→ **Data for review**
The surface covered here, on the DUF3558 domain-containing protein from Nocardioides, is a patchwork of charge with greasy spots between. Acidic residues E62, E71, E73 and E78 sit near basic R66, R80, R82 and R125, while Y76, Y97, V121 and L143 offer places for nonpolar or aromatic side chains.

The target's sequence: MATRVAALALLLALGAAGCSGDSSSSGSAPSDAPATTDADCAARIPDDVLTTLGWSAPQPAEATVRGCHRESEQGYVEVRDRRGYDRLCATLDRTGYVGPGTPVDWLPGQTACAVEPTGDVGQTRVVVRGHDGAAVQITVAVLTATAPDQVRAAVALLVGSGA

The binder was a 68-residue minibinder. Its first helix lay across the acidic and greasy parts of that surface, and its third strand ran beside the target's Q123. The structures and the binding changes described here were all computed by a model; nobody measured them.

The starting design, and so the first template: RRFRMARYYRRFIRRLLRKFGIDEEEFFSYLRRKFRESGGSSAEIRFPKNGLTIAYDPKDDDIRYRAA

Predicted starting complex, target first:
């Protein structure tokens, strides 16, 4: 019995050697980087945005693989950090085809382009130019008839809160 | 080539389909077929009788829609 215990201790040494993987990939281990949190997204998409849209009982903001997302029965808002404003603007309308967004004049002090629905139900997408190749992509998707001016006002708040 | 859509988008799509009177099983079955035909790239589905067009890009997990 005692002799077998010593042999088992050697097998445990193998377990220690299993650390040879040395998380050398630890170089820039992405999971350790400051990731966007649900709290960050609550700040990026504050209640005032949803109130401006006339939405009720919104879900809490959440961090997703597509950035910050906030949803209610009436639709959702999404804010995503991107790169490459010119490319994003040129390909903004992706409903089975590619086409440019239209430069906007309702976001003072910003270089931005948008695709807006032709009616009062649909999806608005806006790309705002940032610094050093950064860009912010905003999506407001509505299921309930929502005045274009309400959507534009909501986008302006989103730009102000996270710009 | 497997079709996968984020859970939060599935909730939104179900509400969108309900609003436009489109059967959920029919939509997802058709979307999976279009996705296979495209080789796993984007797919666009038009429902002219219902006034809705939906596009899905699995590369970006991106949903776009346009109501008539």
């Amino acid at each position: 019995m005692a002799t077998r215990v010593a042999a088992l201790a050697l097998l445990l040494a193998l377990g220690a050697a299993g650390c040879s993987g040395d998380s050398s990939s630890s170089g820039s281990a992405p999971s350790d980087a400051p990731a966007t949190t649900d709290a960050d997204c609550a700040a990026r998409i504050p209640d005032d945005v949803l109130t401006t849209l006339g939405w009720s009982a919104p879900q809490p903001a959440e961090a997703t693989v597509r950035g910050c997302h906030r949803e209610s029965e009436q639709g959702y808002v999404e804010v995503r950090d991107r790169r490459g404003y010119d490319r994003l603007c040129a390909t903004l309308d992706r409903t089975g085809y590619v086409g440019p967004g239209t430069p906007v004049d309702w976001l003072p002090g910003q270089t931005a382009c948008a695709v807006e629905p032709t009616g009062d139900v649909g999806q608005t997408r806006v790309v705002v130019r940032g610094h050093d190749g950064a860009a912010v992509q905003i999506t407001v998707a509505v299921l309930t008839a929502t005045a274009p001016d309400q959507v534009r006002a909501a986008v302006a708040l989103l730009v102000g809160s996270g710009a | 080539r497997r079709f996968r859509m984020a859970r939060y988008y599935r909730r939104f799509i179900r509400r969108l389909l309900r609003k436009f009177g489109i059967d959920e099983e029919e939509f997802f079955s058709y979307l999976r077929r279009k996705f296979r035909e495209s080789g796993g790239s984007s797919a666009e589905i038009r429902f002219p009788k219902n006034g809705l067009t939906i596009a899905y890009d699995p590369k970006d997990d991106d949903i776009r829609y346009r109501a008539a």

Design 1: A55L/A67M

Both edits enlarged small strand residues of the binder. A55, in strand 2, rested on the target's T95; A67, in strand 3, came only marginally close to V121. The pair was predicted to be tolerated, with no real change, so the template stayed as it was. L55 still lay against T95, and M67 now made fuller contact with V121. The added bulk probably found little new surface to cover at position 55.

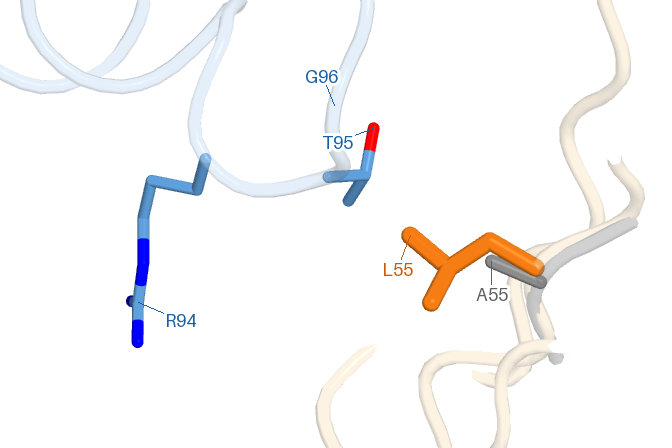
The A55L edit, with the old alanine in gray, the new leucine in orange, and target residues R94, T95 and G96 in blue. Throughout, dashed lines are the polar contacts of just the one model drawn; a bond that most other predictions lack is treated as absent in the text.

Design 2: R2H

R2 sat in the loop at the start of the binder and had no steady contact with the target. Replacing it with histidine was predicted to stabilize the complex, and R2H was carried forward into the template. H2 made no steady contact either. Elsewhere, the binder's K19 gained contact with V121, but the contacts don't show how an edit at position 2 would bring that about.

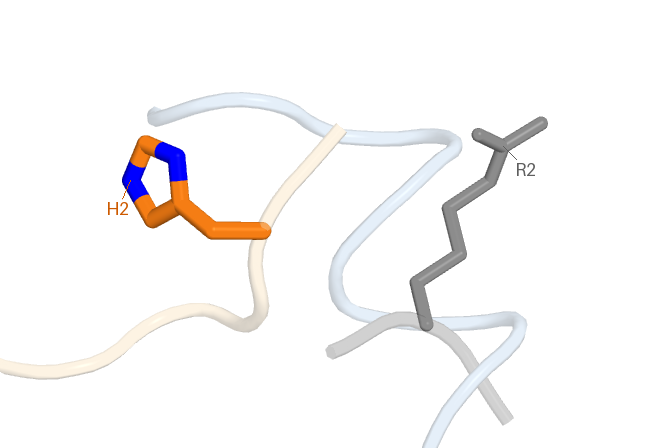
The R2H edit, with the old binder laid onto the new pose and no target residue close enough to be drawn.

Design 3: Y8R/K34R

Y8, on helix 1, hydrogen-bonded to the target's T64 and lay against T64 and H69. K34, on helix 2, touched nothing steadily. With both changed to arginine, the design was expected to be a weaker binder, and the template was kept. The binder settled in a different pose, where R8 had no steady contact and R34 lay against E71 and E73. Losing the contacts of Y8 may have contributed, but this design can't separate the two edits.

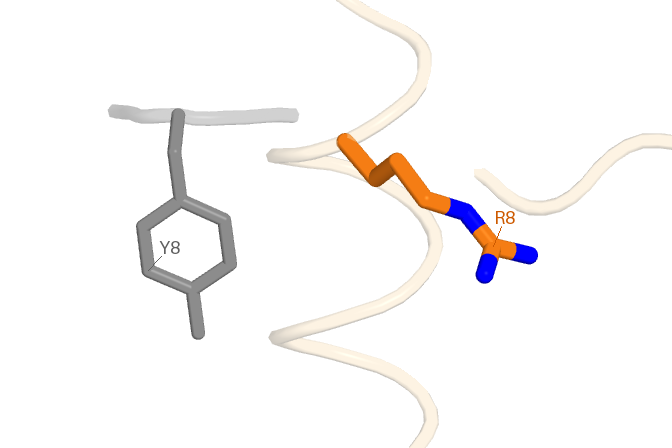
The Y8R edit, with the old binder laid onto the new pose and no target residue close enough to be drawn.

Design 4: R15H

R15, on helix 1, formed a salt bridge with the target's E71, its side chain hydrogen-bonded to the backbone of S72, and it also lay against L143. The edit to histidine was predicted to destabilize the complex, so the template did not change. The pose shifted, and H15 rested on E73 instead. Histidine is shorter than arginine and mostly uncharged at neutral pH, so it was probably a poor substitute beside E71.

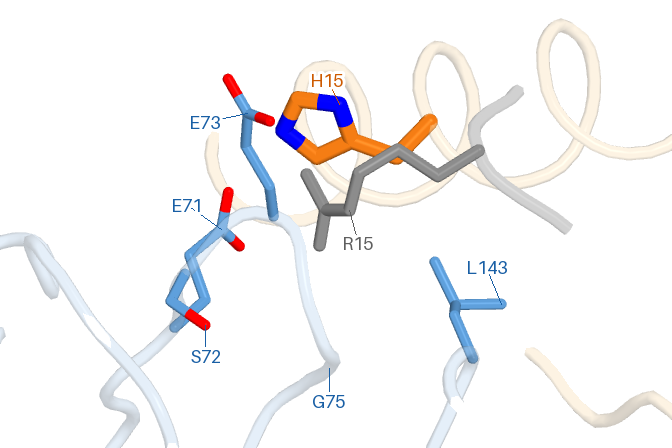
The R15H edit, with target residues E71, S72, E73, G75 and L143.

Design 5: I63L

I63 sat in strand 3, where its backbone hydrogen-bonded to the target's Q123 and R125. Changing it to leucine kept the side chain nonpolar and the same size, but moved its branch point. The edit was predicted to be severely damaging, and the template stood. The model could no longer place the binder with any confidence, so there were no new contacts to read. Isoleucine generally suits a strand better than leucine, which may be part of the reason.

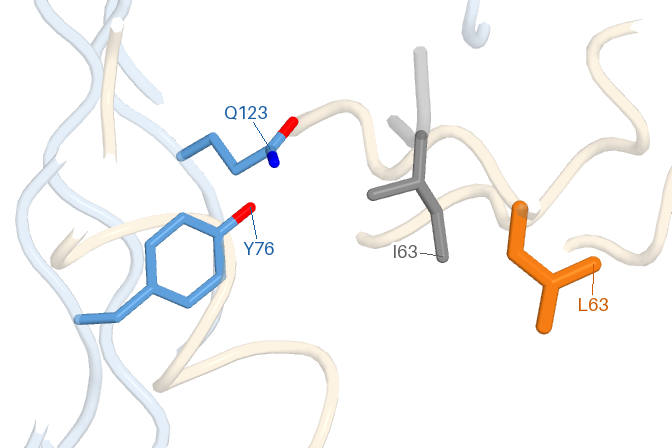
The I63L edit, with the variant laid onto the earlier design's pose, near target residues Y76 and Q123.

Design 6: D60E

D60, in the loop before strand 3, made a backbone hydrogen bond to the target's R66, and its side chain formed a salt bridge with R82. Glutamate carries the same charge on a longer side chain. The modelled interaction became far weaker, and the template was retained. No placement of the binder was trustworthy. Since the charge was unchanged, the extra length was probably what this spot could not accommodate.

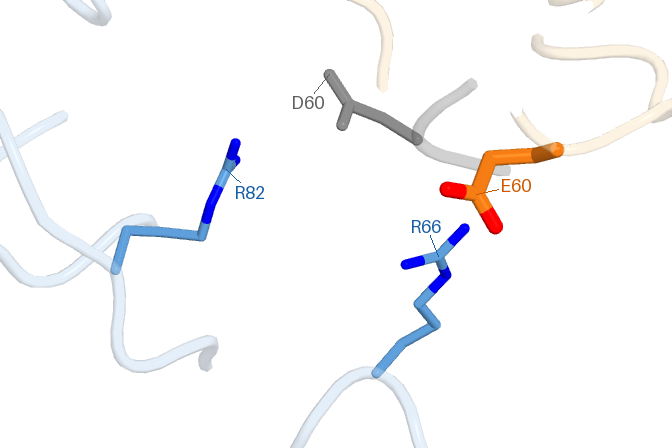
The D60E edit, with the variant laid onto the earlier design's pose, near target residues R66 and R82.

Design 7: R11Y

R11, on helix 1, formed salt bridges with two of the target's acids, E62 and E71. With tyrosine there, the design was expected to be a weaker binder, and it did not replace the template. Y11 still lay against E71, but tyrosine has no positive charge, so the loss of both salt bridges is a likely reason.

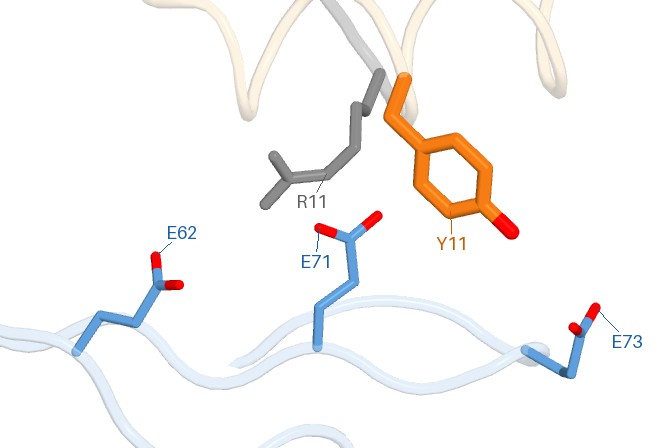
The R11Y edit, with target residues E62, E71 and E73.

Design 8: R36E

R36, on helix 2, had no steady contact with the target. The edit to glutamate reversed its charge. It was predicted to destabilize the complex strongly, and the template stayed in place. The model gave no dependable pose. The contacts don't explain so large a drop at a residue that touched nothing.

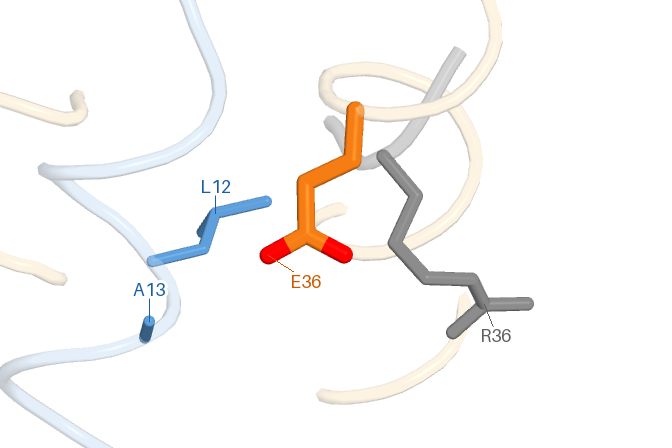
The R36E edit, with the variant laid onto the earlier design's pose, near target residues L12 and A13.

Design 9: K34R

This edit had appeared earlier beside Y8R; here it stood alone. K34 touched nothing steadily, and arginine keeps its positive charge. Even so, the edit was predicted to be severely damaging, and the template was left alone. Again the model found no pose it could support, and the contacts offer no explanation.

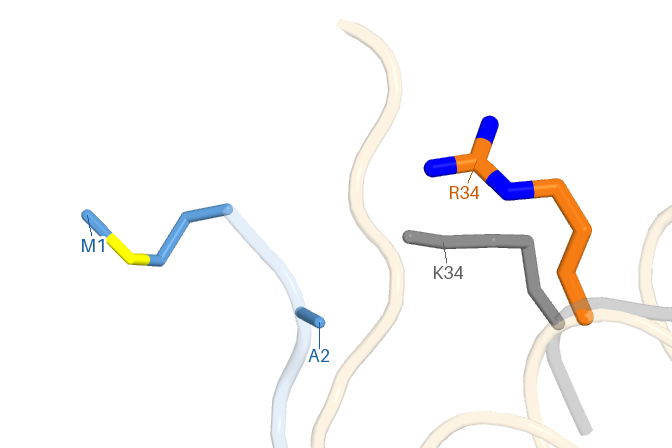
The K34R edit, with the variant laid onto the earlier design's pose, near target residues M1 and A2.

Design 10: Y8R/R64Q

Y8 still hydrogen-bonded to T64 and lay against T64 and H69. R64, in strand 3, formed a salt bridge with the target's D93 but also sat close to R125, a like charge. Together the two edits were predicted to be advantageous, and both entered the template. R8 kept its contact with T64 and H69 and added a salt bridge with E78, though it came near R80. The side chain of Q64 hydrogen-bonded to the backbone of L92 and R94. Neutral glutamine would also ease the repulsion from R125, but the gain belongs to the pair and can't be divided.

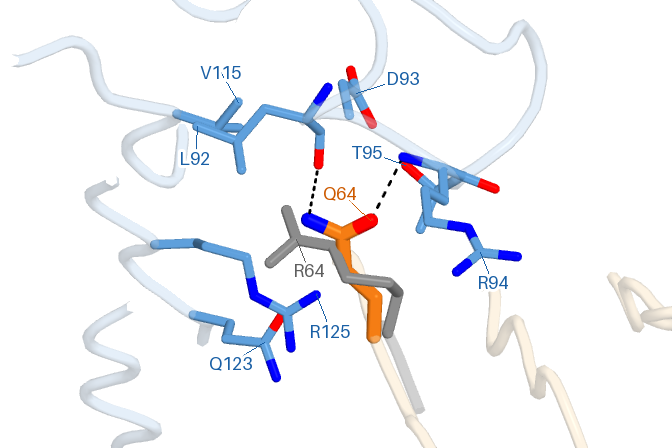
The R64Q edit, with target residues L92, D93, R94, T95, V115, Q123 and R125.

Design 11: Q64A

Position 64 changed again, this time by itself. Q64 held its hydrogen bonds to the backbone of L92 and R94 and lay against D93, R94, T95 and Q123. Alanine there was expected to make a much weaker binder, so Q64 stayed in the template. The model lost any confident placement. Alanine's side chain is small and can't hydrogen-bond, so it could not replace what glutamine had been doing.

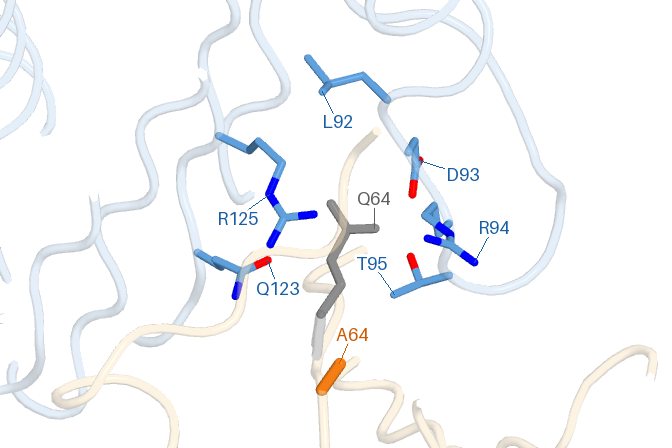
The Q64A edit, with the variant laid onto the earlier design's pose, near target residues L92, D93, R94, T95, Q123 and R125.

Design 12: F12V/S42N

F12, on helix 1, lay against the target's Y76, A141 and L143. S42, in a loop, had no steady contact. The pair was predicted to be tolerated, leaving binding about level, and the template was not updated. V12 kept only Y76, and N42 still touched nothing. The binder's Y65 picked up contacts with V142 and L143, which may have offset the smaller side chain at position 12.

→ **Task details**
Could you return, word for word, only the lines running from the first line of the material above to the line that contains "Predicted starting complex, target", inclusive?

→ **Result**
The surface covered here, on the DUF3558 domain-containing protein from Nocardioides, is a patchwork of charge with greasy spots between. Acidic residues E62, E71, E73 and E78 sit near basic R66, R80, R82 and R125, while Y76, Y97, V121 and L143 offer places for nonpolar or aromatic side chains.

The target's sequence: MATRVAALALLLALGAAGCSGDSSSSGSAPSDAPATTDADCAARIPDDVLTTLGWSAPQPAEATVRGCHRESEQGYVEVRDRRGYDRLCATLDRTGYVGPGTPVDWLPGQTACAVEPTGDVGQTRVVVRGHDGAAVQITVAVLTATAPDQVRAAVALLVGSGA

The binder was a 68-residue minibinder. Its first helix lay across the acidic and greasy parts of that surface, and its third strand ran beside the target's Q123. The structures and the binding changes described here were all computed by a model; nobody measured them.

The starting design, and so the first template: RRFRMARYYRRFIRRLLRKFGIDEEEFFSYLRRKFRESGGSSAEIRFPKNGLTIAYDPKDDDIRYRAA

Predicted starting complex, target first:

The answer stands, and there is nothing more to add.